[Source records]

----

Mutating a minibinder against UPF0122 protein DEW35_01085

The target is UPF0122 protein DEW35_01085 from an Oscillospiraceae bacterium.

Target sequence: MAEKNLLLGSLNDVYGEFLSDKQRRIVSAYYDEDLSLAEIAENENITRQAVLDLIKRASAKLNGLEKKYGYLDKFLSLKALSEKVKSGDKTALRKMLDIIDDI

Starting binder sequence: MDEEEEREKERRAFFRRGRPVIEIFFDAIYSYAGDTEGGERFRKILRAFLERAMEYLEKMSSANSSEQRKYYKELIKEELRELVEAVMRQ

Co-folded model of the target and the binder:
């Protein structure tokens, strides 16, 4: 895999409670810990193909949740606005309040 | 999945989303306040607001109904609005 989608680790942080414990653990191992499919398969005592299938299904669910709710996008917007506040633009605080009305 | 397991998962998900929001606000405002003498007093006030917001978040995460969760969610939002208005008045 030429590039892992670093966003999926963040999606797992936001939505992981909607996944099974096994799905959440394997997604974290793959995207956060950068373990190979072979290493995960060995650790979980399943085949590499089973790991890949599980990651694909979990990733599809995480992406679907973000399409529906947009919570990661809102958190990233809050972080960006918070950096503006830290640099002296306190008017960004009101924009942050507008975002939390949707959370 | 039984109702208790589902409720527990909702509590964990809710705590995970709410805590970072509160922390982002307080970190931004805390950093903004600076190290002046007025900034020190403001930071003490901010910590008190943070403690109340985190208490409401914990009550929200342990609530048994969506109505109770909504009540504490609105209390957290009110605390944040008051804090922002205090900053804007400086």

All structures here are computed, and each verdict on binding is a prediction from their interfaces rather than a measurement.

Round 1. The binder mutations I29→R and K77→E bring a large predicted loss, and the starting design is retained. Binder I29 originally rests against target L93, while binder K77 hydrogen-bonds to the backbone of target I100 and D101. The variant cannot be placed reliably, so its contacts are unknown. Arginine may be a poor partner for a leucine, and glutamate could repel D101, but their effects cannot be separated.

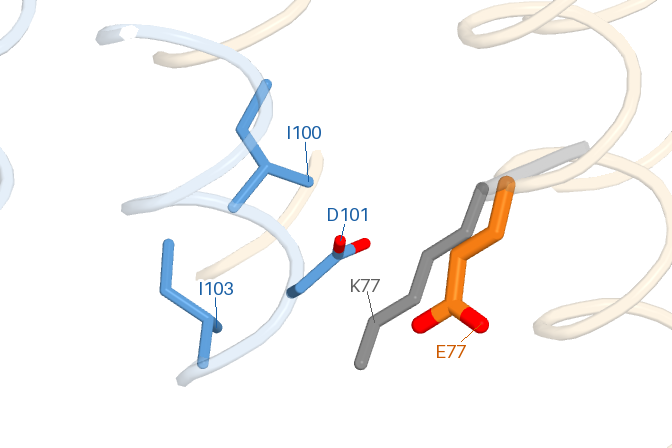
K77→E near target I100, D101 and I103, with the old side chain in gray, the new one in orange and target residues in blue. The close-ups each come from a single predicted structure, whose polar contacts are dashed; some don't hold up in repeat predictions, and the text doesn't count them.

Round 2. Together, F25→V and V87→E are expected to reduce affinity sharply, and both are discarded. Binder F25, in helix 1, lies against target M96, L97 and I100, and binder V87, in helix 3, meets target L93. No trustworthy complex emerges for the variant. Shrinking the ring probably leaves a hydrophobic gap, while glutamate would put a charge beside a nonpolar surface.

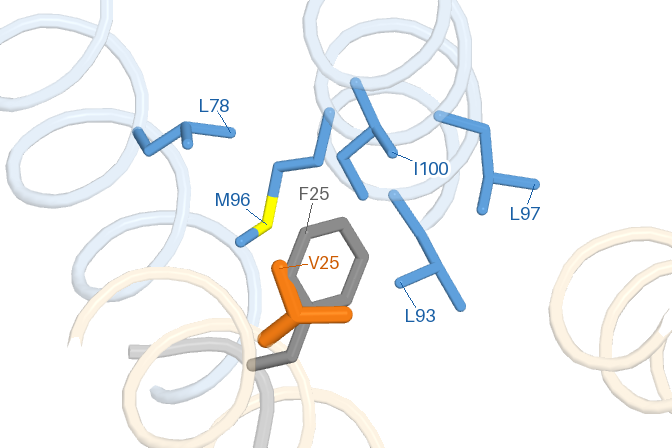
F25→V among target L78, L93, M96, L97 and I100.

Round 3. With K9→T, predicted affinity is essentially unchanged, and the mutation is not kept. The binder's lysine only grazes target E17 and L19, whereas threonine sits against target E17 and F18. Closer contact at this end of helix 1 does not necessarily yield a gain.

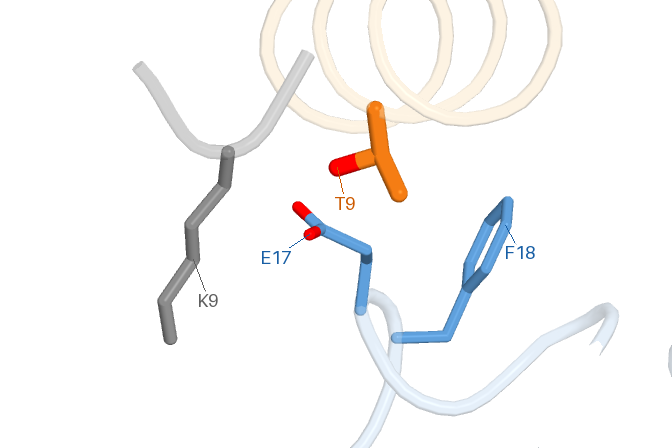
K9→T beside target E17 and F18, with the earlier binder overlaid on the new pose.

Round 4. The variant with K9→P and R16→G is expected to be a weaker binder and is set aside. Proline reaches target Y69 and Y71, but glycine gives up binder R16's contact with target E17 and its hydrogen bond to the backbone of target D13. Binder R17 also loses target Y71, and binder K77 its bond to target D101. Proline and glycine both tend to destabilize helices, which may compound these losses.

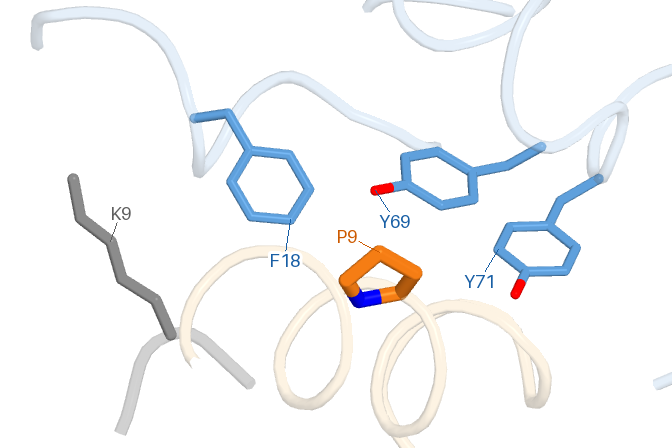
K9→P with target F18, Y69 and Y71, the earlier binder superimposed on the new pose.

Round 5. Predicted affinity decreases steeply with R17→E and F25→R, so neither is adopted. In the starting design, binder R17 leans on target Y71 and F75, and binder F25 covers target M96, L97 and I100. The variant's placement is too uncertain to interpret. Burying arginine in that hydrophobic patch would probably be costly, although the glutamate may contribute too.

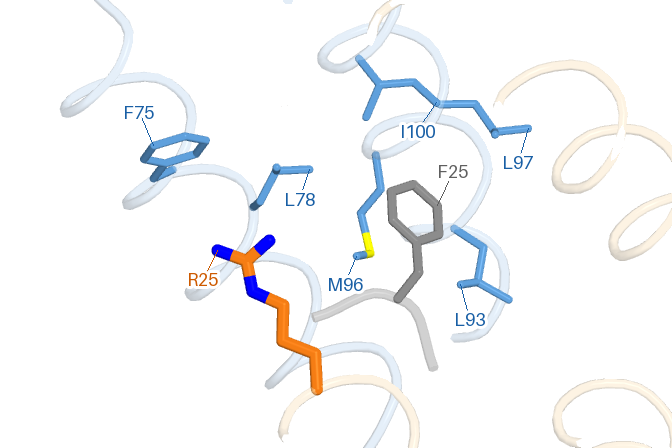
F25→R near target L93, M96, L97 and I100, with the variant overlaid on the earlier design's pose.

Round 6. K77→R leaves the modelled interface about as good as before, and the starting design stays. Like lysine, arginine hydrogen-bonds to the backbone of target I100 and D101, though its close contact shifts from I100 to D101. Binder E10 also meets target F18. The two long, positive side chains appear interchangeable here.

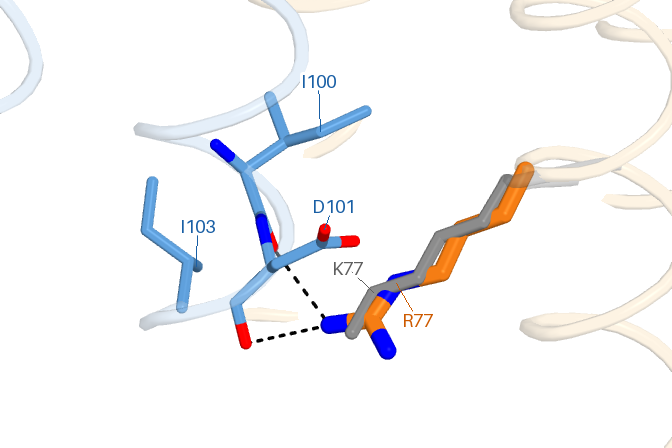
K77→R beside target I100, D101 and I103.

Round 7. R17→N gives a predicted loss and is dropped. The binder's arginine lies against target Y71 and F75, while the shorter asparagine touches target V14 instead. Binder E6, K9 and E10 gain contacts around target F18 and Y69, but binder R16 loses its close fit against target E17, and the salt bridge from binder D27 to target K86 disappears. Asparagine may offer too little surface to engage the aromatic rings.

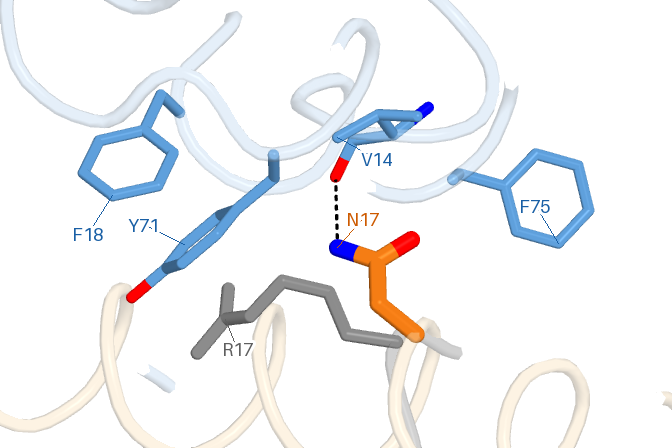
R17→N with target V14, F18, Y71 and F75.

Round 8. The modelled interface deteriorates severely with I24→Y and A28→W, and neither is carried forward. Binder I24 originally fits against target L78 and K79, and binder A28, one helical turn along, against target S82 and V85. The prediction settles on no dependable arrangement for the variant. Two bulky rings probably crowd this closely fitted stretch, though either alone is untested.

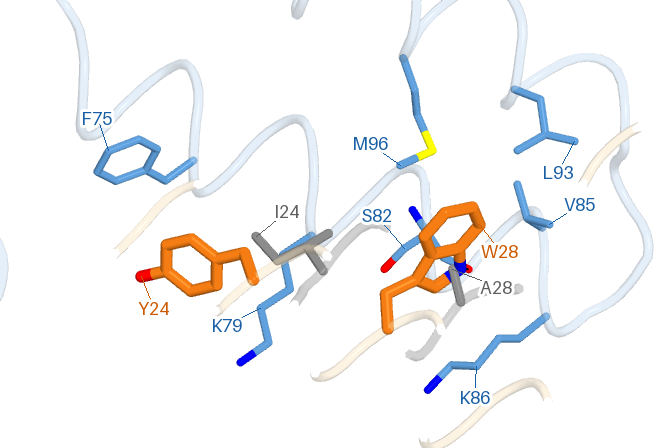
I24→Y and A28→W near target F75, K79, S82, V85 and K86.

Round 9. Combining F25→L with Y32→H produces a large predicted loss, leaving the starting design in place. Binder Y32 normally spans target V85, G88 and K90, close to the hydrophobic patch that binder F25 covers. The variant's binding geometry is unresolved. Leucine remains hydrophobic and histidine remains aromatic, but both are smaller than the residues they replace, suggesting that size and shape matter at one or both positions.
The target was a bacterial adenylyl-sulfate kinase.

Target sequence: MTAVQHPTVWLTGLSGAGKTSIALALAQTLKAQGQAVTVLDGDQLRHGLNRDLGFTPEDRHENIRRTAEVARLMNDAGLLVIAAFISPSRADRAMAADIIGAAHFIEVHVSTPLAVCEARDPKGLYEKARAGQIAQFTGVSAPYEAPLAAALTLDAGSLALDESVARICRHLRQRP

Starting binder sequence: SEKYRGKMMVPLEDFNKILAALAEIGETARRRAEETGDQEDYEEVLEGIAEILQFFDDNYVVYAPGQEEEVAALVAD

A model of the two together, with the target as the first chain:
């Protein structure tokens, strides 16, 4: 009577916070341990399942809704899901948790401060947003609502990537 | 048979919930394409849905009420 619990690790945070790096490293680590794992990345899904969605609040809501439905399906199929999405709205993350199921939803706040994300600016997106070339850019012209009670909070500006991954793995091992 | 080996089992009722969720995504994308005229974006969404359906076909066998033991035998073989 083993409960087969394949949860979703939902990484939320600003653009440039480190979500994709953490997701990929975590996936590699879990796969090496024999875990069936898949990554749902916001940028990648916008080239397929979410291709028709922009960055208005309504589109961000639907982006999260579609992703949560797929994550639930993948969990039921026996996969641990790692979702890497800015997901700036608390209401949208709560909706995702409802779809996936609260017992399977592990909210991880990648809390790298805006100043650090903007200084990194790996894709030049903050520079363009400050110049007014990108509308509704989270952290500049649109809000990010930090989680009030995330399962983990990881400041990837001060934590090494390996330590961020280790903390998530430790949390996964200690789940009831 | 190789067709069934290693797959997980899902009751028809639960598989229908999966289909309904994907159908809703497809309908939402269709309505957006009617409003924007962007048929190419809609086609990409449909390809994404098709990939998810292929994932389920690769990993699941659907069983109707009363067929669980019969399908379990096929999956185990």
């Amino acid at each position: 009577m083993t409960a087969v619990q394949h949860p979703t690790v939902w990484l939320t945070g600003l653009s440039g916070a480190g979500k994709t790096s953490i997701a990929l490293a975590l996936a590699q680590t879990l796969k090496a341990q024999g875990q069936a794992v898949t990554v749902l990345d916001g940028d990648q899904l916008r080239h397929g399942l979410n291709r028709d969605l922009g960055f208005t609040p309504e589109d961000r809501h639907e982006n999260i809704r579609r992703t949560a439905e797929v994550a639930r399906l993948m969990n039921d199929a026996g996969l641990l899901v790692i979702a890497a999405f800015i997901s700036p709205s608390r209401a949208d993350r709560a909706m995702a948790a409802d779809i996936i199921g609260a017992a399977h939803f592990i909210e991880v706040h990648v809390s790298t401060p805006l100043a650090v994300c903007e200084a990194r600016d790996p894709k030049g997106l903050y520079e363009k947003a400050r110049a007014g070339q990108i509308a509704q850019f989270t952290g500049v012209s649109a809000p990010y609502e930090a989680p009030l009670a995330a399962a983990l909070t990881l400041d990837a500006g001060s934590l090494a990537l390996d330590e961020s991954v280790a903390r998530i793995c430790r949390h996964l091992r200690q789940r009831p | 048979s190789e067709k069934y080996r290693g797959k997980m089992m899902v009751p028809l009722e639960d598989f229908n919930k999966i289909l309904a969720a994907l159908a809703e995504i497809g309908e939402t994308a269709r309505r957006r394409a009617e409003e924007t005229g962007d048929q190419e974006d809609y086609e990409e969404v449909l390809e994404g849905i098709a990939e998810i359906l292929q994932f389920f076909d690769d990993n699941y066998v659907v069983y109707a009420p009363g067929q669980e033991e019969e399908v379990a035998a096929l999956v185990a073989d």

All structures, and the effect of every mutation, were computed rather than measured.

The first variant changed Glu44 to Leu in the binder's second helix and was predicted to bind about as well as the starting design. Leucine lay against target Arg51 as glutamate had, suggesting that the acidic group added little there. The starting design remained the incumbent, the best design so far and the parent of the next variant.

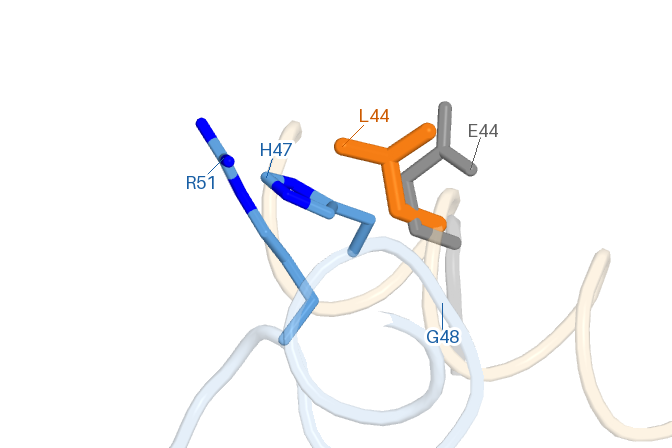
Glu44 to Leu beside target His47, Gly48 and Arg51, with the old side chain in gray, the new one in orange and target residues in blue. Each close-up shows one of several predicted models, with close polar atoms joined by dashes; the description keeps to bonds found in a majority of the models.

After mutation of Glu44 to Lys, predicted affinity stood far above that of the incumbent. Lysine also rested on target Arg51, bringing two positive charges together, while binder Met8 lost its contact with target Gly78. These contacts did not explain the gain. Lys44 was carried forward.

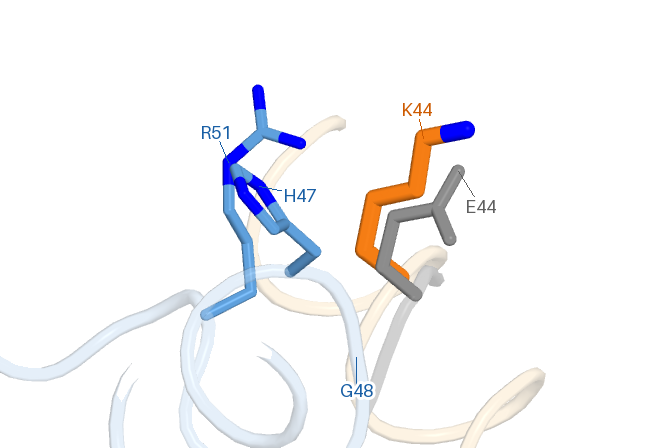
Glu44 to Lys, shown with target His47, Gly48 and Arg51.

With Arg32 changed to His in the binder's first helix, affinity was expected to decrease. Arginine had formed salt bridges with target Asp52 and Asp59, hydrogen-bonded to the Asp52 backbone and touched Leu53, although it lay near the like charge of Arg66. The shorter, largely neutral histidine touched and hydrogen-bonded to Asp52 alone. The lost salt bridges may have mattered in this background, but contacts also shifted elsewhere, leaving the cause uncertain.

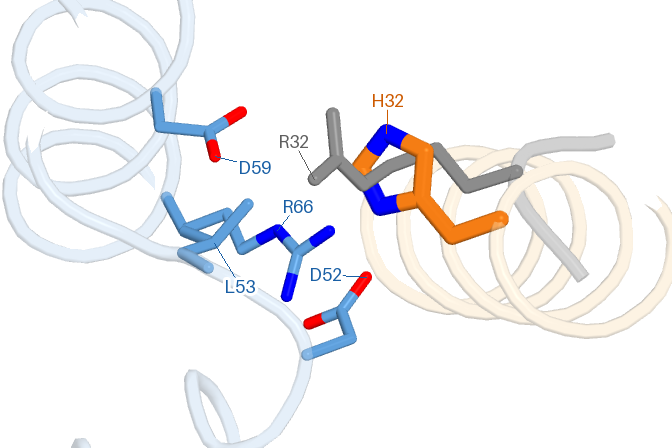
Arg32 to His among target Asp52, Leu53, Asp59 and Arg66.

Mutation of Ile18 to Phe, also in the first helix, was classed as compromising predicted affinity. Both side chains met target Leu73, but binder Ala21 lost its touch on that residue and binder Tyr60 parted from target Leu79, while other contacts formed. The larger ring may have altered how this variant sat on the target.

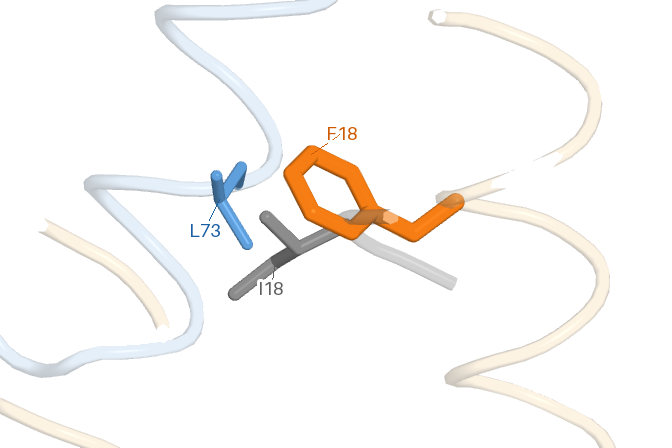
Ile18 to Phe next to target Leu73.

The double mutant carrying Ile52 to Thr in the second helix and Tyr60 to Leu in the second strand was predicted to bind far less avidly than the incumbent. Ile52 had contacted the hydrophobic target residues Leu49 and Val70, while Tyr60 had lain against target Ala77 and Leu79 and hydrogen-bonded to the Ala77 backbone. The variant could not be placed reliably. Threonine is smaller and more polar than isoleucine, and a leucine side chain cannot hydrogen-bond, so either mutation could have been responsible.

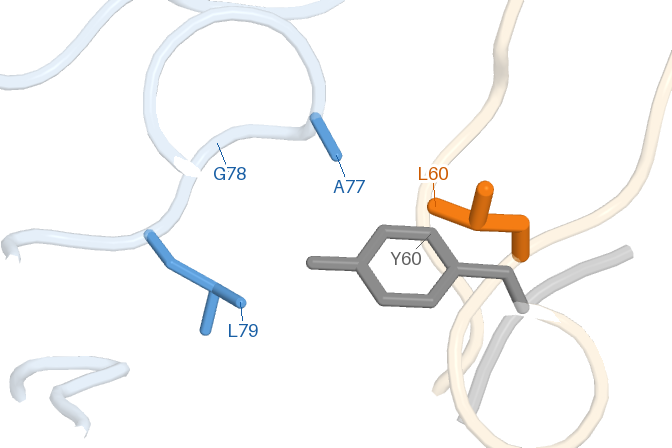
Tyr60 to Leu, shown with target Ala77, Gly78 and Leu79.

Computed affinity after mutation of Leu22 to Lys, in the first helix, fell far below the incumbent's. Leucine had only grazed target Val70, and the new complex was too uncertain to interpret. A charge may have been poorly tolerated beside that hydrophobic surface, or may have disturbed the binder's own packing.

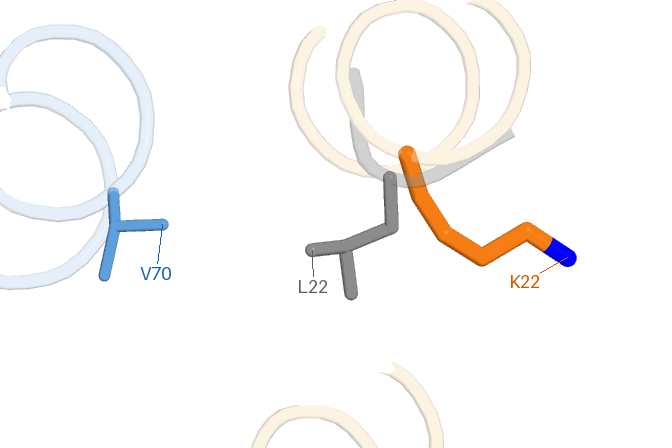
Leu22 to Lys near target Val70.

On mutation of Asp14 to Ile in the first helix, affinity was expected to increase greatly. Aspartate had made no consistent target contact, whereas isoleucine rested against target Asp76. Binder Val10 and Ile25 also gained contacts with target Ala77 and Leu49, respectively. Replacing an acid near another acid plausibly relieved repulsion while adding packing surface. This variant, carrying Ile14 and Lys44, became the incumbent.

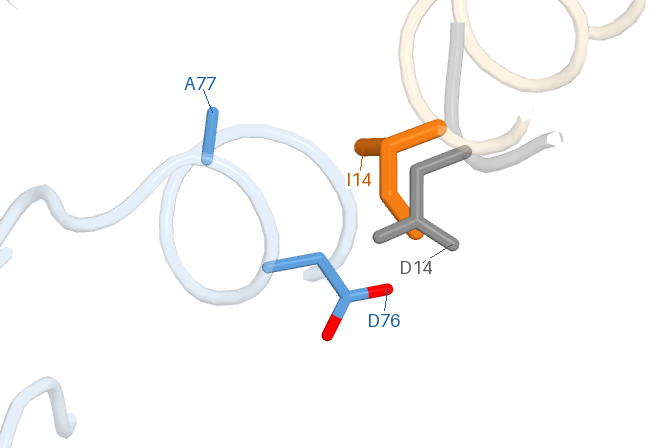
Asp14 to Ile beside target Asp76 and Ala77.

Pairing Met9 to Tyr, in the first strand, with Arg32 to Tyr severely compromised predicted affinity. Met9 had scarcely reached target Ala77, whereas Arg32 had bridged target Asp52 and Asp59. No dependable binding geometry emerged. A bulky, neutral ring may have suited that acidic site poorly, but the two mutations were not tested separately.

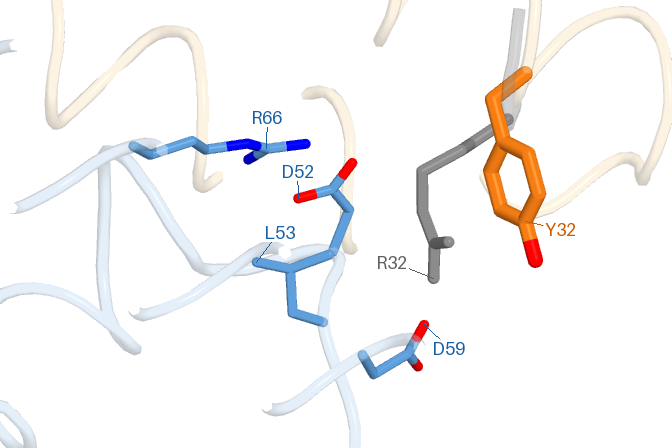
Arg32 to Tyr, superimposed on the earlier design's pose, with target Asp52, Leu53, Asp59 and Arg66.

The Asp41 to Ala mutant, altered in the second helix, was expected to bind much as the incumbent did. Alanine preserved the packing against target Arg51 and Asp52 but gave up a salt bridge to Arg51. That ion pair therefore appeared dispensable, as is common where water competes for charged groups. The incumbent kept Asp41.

----

* PROBLEM: Search the entries above for the string "their". Copy each line that holds it.

* TASK SOLUTION:
All structures here are computed, and each verdict on binding is a prediction from their interfaces rather than a measurement.
Round 1. The binder mutations I29→R and K77→E bring a large predicted loss, and the starting design is retained. Binder I29 originally rests against target L93, while binder K77 hydrogen-bonds to the backbone of target I100 and D101. The variant cannot be placed reliably, so its contacts are unknown. Arginine may be a poor partner for a leucine, and glutamate could repel D101, but their effects cannot be separated.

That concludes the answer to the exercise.